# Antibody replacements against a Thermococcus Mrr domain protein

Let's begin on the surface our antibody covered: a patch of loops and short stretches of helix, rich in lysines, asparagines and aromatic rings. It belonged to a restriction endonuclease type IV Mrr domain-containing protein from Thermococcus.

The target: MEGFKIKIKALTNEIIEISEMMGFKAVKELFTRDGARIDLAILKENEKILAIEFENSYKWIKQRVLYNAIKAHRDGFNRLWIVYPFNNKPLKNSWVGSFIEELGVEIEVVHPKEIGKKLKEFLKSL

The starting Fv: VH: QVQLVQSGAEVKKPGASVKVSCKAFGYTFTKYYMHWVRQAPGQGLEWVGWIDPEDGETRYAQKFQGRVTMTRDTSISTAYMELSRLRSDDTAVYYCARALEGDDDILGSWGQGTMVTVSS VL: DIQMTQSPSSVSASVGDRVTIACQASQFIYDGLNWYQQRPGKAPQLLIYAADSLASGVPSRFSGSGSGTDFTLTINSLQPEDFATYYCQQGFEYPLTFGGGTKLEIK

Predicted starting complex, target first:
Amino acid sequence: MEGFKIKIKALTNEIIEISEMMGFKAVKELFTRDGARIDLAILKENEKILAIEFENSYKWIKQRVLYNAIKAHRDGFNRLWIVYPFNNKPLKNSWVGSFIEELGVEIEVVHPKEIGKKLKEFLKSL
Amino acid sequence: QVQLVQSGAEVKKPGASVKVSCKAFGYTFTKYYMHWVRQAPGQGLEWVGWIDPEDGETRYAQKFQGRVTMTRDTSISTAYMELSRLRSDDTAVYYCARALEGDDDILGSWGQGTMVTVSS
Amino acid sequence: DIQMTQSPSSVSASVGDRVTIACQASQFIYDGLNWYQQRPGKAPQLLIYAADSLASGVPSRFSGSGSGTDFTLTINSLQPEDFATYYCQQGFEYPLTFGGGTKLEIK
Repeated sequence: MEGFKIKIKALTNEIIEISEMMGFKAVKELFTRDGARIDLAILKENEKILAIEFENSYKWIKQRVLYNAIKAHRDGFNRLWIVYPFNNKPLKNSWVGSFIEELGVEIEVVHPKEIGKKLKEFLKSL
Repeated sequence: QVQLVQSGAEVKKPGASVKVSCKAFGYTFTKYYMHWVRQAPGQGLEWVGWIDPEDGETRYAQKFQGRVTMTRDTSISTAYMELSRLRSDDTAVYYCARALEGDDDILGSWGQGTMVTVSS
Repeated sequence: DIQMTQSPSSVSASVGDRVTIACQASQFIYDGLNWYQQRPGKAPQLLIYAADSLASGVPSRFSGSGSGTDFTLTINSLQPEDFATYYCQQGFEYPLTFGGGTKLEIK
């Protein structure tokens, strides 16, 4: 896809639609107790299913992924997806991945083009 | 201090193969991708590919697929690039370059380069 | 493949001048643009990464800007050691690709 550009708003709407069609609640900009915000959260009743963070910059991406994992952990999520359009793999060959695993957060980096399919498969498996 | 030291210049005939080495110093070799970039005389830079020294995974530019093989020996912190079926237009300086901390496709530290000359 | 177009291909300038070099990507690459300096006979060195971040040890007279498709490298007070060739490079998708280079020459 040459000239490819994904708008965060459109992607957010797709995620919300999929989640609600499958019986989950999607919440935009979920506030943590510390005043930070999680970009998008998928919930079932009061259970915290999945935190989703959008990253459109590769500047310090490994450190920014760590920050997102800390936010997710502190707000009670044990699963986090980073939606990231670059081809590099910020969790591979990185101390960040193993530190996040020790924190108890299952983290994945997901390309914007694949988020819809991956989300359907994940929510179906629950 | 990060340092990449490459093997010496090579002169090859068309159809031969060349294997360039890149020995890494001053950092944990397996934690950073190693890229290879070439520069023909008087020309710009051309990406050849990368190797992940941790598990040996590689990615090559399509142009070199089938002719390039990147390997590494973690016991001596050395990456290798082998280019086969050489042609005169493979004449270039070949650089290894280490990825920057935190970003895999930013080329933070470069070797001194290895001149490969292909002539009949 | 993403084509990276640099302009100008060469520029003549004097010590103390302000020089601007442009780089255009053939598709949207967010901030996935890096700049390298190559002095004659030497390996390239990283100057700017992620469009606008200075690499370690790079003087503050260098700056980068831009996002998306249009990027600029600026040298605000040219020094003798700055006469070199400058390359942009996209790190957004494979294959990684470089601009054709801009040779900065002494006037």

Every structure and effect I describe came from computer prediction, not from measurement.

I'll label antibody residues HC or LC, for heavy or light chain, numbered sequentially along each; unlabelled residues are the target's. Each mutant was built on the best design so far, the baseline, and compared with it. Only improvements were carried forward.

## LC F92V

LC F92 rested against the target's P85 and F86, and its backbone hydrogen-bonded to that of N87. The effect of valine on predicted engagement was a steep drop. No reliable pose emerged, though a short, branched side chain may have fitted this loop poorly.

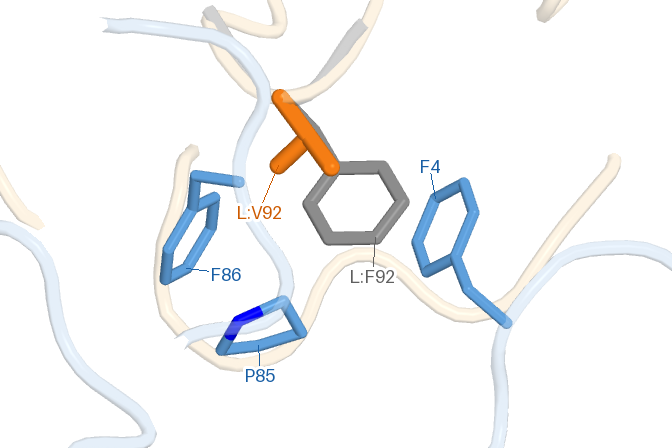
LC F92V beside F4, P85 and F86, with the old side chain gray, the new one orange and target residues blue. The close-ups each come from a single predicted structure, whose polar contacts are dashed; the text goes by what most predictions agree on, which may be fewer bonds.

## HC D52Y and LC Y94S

_WORK INSTRUCTION:_ An exact transcription of the listing is required, and it must contain no pictures.

_ANSWER FOR THE TASK:_
# Antibody replacements against a Thermococcus Mrr domain protein

Let's begin on the surface our antibody covered: a patch of loops and short stretches of helix, rich in lysines, asparagines and aromatic rings. It belonged to a restriction endonuclease type IV Mrr domain-containing protein from Thermococcus.

The target: MEGFKIKIKALTNEIIEISEMMGFKAVKELFTRDGARIDLAILKENEKILAIEFENSYKWIKQRVLYNAIKAHRDGFNRLWIVYPFNNKPLKNSWVGSFIEELGVEIEVVHPKEIGKKLKEFLKSL

The starting Fv: VH: QVQLVQSGAEVKKPGASVKVSCKAFGYTFTKYYMHWVRQAPGQGLEWVGWIDPEDGETRYAQKFQGRVTMTRDTSISTAYMELSRLRSDDTAVYYCARALEGDDDILGSWGQGTMVTVSS VL: DIQMTQSPSSVSASVGDRVTIACQASQFIYDGLNWYQQRPGKAPQLLIYAADSLASGVPSRFSGSGSGTDFTLTINSLQPEDFATYYCQQGFEYPLTFGGGTKLEIK

Predicted starting complex, target first:
Amino acid sequence: MEGFKIKIKALTNEIIEISEMMGFKAVKELFTRDGARIDLAILKENEKILAIEFENSYKWIKQRVLYNAIKAHRDGFNRLWIVYPFNNKPLKNSWVGSFIEELGVEIEVVHPKEIGKKLKEFLKSL
Amino acid sequence: QVQLVQSGAEVKKPGASVKVSCKAFGYTFTKYYMHWVRQAPGQGLEWVGWIDPEDGETRYAQKFQGRVTMTRDTSISTAYMELSRLRSDDTAVYYCARALEGDDDILGSWGQGTMVTVSS
Amino acid sequence: DIQMTQSPSSVSASVGDRVTIACQASQFIYDGLNWYQQRPGKAPQLLIYAADSLASGVPSRFSGSGSGTDFTLTINSLQPEDFATYYCQQGFEYPLTFGGGTKLEIK
Repeated sequence: MEGFKIKIKALTNEIIEISEMMGFKAVKELFTRDGARIDLAILKENEKILAIEFENSYKWIKQRVLYNAIKAHRDGFNRLWIVYPFNNKPLKNSWVGSFIEELGVEIEVVHPKEIGKKLKEFLKSL
Repeated sequence: QVQLVQSGAEVKKPGASVKVSCKAFGYTFTKYYMHWVRQAPGQGLEWVGWIDPEDGETRYAQKFQGRVTMTRDTSISTAYMELSRLRSDDTAVYYCARALEGDDDILGSWGQGTMVTVSS
Repeated sequence: DIQMTQSPSSVSASVGDRVTIACQASQFIYDGLNWYQQRPGKAPQLLIYAADSLASGVPSRFSGSGSGTDFTLTINSLQPEDFATYYCQQGFEYPLTFGGGTKLEIK
């Protein structure tokens, strides 16, 4: 896809639609107790299913992924997806991945083009 | 201090193969991708590919697929690039370059380069 | 493949001048643009990464800007050691690709 550009708003709407069609609640900009915000959260009743963070910059991406994992952990999520359009793999060959695993957060980096399919498969498996 | 030291210049005939080495110093070799970039005389830079020294995974530019093989020996912190079926237009300086901390496709530290000359 | 177009291909300038070099990507690459300096006979060195971040040890007279498709490298007070060739490079998708280079020459 040459000239490819994904708008965060459109992607957010797709995620919300999929989640609600499958019986989950999607919440935009979920506030943590510390005043930070999680970009998008998928919930079932009061259970915290999945935190989703959008990253459109590769500047310090490994450190920014760590920050997102800390936010997710502190707000009670044990699963986090980073939606990231670059081809590099910020969790591979990185101390960040193993530190996040020790924190108890299952983290994945997901390309914007694949988020819809991956989300359907994940929510179906629950 | 990060340092990449490459093997010496090579002169090859068309159809031969060349294997360039890149020995890494001053950092944990397996934690950073190693890229290879070439520069023909008087020309710009051309990406050849990368190797992940941790598990040996590689990615090559399509142009070199089938002719390039990147390997590494973690016991001596050395990456290798082998280019086969050489042609005169493979004449270039070949650089290894280490990825920057935190970003895999930013080329933070470069070797001194290895001149490969292909002539009949 | 993403084509990276640099302009100008060469520029003549004097010590103390302000020089601007442009780089255009053939598709949207967010901030996935890096700049390298190559002095004659030497390996390239990283100057700017992620469009606008200075690499370690790079003087503050260098700056980068831009996002998306249009990027600029600026040298605000040219020094003798700055006469070199400058390359942009996209790190957004494979294959990684470089601009054709801009040779900065002494006037």

Every structure and effect I describe came from computer prediction, not from measurement.

I'll label antibody residues HC or LC, for heavy or light chain, numbered sequentially along each; unlabelled residues are the target's. Each mutant was built on the best design so far, the baseline, and compared with it. Only improvements were carried forward.

## LC F92V

LC F92 rested against the target's P85 and F86, and its backbone hydrogen-bonded to that of N87. The effect of valine on predicted engagement was a steep drop. No reliable pose emerged, though a short, branched side chain may have fitted this loop poorly.

LC F92V beside F4, P85 and F86, with the old side chain gray, the new one orange and target residues blue. The close-ups each come from a single predicted structure, whose polar contacts are dashed; the text goes by what most predictions agree on, which may be fewer bonds.

## HC D52Y and LC Y94S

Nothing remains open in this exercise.